I ask other comment makers: Who provides the most insightful, fastest, best value political insight?

This site, Guido fawkes, Iain Dale and Dizzy or the mainstream papers?

The FT asks that as David Cameron is not in favour of Heathrow expansion, which other airports will he grow to meet capacity constraints?

This must be lazy thinking and I would have thought the FT could do better. Mr Cameron recently stated he was in favour of high speed rail. High speed trains would eliminate the need for many domestic flights, freeing up some exiting airport capacity for more important long-haul flights.

Environmental policy needn’t be about more taxes. Rather it can be positive and forward-looking, about providing attractive competitive environmentally alternatives, such as a modern fast, reliable electrified railway system.


It's not as simple as that.

Many domestic flights are connectors to international flights.

Also you can bet it will take 10+ years to build hi speed rail links in this country. Just think how long it took to build the Channel Tunnel link. The only way it would happen fast would be new planning laws but as the FT reminded us this morning we are against new planning laws.

As far back as 1987...Mmm...perhaps. I certainly remember articles very critical of Labour's higher taxation policy they were proposing in 1987 and 1992.

Many domestic flights are connectors to international flights.

Some proposals for high speed railways include links to Heathrow, which presumably would make those connecting flights, also, less necessary.

David Sergeant @ 15.22 - If I understand you correctly, it is very gracious of you, but actually I am not young enough to be your daughter!

Freeborn John @ 17.12 - I couldn't agree more with your whole post, and the first two sentences about the real reason why the BBC and journalists 'want' to see what policies the Conservatives intend to have when in government - so that they can pull them all to shreds - is all too true!!

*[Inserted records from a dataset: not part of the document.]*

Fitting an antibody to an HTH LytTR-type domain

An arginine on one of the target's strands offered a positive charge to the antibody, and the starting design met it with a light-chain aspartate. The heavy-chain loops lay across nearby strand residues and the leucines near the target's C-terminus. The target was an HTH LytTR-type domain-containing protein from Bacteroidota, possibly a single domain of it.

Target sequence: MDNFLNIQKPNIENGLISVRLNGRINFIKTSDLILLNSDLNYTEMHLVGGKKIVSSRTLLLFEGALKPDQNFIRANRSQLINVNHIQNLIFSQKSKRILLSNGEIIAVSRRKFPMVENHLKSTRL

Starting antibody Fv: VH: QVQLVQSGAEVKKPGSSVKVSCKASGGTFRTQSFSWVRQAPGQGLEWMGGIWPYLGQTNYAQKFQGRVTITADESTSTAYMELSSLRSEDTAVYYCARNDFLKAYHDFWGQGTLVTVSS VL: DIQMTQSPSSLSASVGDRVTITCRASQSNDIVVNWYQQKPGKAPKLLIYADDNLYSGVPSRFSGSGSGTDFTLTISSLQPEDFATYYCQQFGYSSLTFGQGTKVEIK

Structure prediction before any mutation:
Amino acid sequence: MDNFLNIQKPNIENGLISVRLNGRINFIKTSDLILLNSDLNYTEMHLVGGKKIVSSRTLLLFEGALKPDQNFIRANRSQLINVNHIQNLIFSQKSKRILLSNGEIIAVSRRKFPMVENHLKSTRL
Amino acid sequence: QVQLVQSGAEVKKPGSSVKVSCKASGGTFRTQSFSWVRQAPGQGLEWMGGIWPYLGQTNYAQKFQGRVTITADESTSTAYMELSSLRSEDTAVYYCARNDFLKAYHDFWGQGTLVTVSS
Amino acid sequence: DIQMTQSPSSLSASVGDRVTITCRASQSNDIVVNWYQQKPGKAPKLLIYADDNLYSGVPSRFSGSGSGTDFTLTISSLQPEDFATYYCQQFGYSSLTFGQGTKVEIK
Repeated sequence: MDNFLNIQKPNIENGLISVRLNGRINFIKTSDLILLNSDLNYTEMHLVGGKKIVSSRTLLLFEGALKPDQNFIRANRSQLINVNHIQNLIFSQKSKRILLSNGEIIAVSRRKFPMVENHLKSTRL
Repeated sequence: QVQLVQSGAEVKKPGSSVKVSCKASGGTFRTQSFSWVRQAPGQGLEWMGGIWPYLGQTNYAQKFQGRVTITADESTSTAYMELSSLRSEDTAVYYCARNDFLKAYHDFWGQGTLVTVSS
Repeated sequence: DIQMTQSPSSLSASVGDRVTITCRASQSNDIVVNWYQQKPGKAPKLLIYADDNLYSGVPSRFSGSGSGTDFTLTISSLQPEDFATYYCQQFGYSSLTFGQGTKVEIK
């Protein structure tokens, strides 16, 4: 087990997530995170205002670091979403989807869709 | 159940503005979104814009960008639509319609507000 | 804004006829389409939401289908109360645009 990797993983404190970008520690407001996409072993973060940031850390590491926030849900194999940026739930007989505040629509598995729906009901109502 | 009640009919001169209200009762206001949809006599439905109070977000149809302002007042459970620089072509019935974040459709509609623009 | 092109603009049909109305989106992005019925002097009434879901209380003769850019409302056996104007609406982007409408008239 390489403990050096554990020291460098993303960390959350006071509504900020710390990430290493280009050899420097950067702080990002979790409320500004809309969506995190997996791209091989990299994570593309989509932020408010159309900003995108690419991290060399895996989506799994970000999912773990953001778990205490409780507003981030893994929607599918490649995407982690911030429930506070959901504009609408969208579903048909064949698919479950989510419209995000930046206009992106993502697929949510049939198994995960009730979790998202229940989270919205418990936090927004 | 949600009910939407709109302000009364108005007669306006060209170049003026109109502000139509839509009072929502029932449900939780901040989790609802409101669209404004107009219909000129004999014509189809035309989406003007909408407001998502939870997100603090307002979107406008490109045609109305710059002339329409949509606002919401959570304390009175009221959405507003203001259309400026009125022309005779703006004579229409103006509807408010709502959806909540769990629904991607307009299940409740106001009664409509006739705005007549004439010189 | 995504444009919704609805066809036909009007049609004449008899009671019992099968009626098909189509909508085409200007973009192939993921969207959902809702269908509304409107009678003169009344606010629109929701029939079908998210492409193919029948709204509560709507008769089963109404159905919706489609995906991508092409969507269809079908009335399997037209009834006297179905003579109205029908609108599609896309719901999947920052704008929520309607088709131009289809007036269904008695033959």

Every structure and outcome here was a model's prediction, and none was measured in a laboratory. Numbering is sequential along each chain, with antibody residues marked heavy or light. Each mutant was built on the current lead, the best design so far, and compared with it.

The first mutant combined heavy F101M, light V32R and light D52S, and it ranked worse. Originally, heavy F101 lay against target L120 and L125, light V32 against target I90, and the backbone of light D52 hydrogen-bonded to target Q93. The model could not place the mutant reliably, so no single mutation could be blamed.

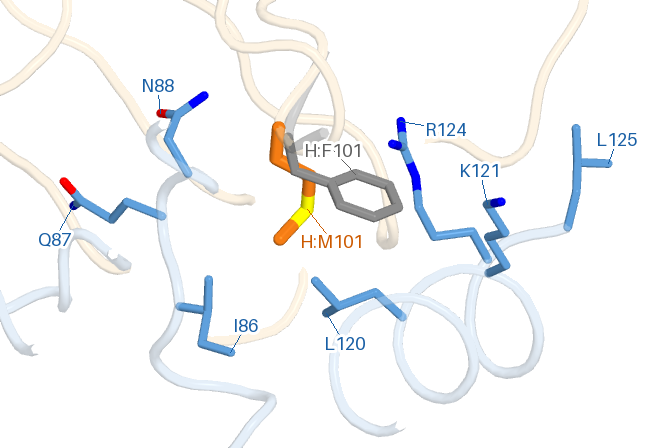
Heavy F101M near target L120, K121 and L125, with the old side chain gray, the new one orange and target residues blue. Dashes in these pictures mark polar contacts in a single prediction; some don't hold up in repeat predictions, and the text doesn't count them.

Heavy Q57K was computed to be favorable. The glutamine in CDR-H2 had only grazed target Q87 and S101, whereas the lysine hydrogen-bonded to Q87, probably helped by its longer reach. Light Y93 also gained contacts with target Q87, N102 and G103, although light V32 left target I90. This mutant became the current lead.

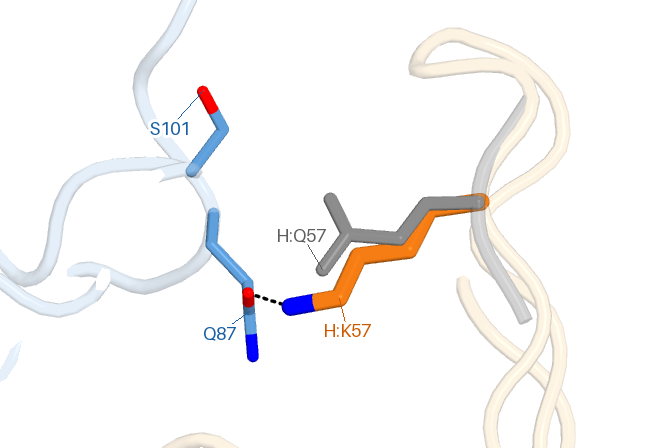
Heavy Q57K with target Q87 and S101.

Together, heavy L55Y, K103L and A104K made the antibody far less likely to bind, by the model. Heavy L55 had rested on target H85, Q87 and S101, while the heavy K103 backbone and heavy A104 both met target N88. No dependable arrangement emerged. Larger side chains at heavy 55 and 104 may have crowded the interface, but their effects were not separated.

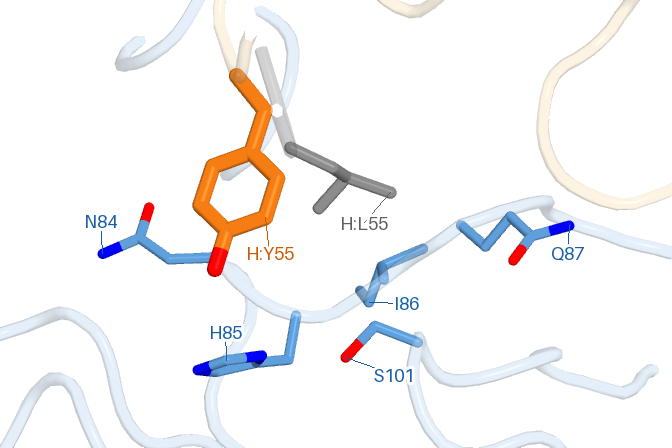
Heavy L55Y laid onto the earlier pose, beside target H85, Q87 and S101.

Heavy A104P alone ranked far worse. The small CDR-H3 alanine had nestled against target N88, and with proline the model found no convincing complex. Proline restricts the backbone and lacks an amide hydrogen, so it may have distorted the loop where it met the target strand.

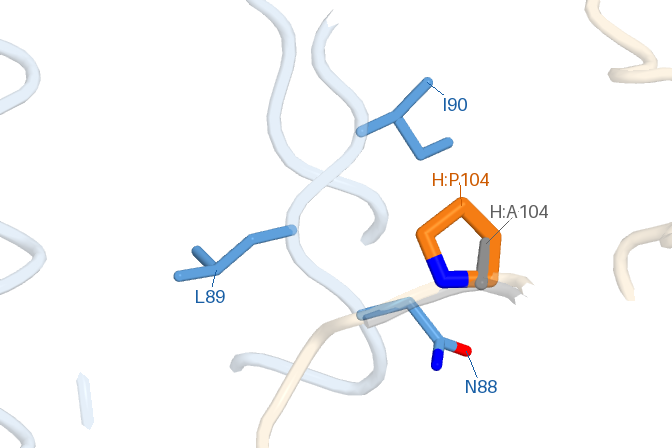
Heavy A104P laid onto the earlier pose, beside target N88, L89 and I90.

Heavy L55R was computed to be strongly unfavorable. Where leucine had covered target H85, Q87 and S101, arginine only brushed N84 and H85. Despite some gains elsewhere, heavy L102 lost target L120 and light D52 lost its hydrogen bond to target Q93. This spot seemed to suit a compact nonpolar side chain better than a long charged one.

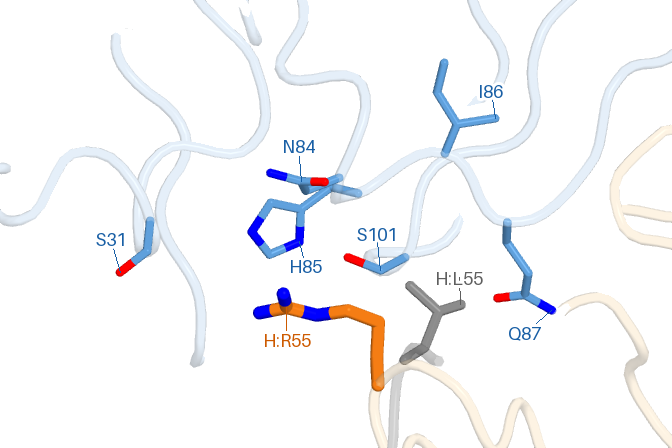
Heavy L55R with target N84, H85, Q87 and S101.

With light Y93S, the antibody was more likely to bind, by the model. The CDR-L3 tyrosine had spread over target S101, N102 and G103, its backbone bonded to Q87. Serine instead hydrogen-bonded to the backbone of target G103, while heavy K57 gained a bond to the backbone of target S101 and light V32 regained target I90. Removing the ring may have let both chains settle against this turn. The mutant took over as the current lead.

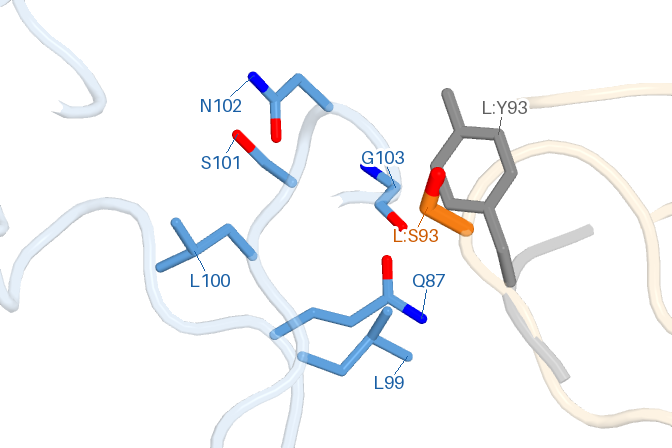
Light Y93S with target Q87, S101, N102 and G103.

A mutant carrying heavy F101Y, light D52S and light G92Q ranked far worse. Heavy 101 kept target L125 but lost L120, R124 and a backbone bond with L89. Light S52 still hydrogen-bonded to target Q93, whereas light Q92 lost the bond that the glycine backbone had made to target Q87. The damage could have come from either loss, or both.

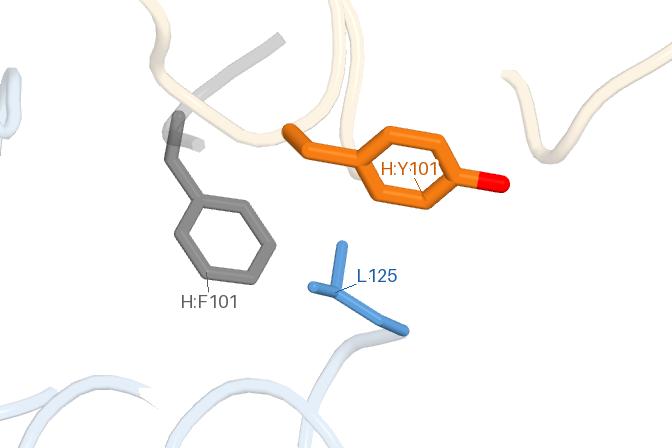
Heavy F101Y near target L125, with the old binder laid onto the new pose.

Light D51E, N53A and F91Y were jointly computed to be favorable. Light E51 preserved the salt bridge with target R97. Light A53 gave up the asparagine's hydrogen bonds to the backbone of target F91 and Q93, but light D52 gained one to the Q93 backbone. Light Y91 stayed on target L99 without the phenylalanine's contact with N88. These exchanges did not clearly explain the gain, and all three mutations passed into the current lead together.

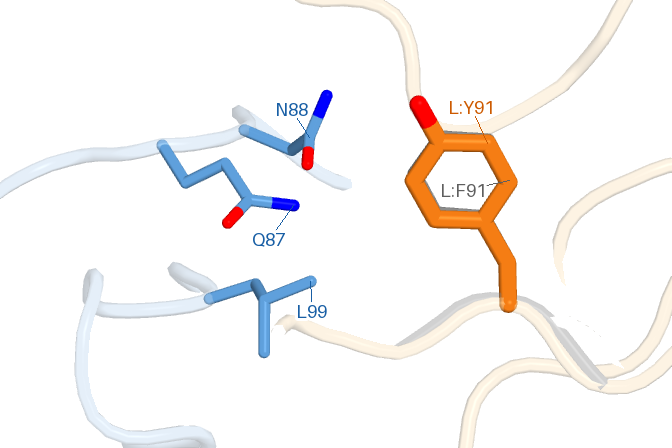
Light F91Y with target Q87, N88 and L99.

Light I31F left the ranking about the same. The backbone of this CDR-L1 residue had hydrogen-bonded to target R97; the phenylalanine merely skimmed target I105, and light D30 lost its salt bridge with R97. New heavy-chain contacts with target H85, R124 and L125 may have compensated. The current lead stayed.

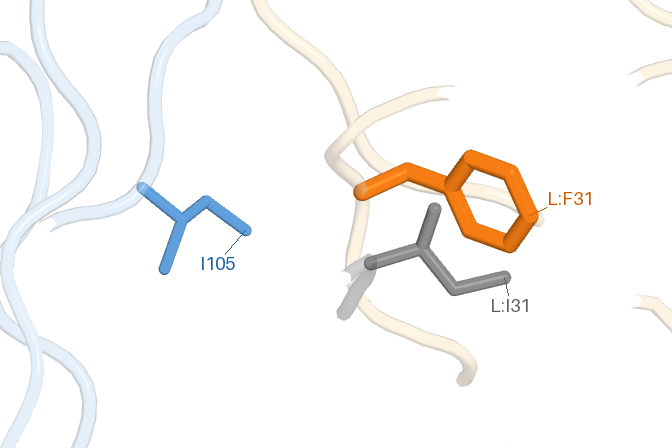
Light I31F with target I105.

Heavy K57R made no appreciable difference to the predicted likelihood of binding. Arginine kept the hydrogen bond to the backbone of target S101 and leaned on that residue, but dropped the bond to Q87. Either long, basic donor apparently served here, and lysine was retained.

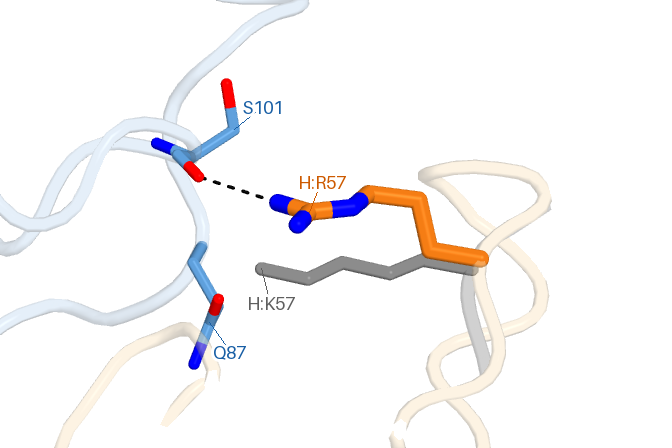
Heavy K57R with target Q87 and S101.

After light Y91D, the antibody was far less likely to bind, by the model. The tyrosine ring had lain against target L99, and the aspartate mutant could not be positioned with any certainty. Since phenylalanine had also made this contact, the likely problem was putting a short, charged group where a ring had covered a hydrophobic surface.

For a long time now I have been in favour of speeding up planning for major infrastructure projects by offering very attractive CPO's. The cost of not doing something vastly exceeds paying residents say double the market value of their houses. Far better to give people a handsome pay-off and prevent planning blight while getting on with the job.

I agree with every word David Sargeant has said.
I call for patience and am backing the tortoise over the hare. Why on earth would we want to rush our policy thinking and end up making a complete mess of things like Labour has? There will be a Conservative manifesto published when the time comes - I can guarantee it!

"Mr Cameron recently stated he was in favour of high speed rail. High speed trains would eliminate the need for many domestic flights, freeing up some exiting airport capacity for more important long-haul flights."

Is it still conservative policy to support the building of those hover trains?

"Much more important than the immediate slowdown - significant as that may be - is the longer-term uncompetitiveness created by more than a decade of tax, regulation, bureaucratisation and increased welfare dependency."

Which is presumably why Cameron has said he will seek to increase the amount of tax revenue taken (though perhaps not as a % of GDP - we'll see how that works out in a recession) and commit himself to maintaining Labour's spending plans for the first years of his government? Owait-

I have siad i so many times but the FT and Economist (along with the Tories and much of the establishment) backed ERM. None of them are omniscient.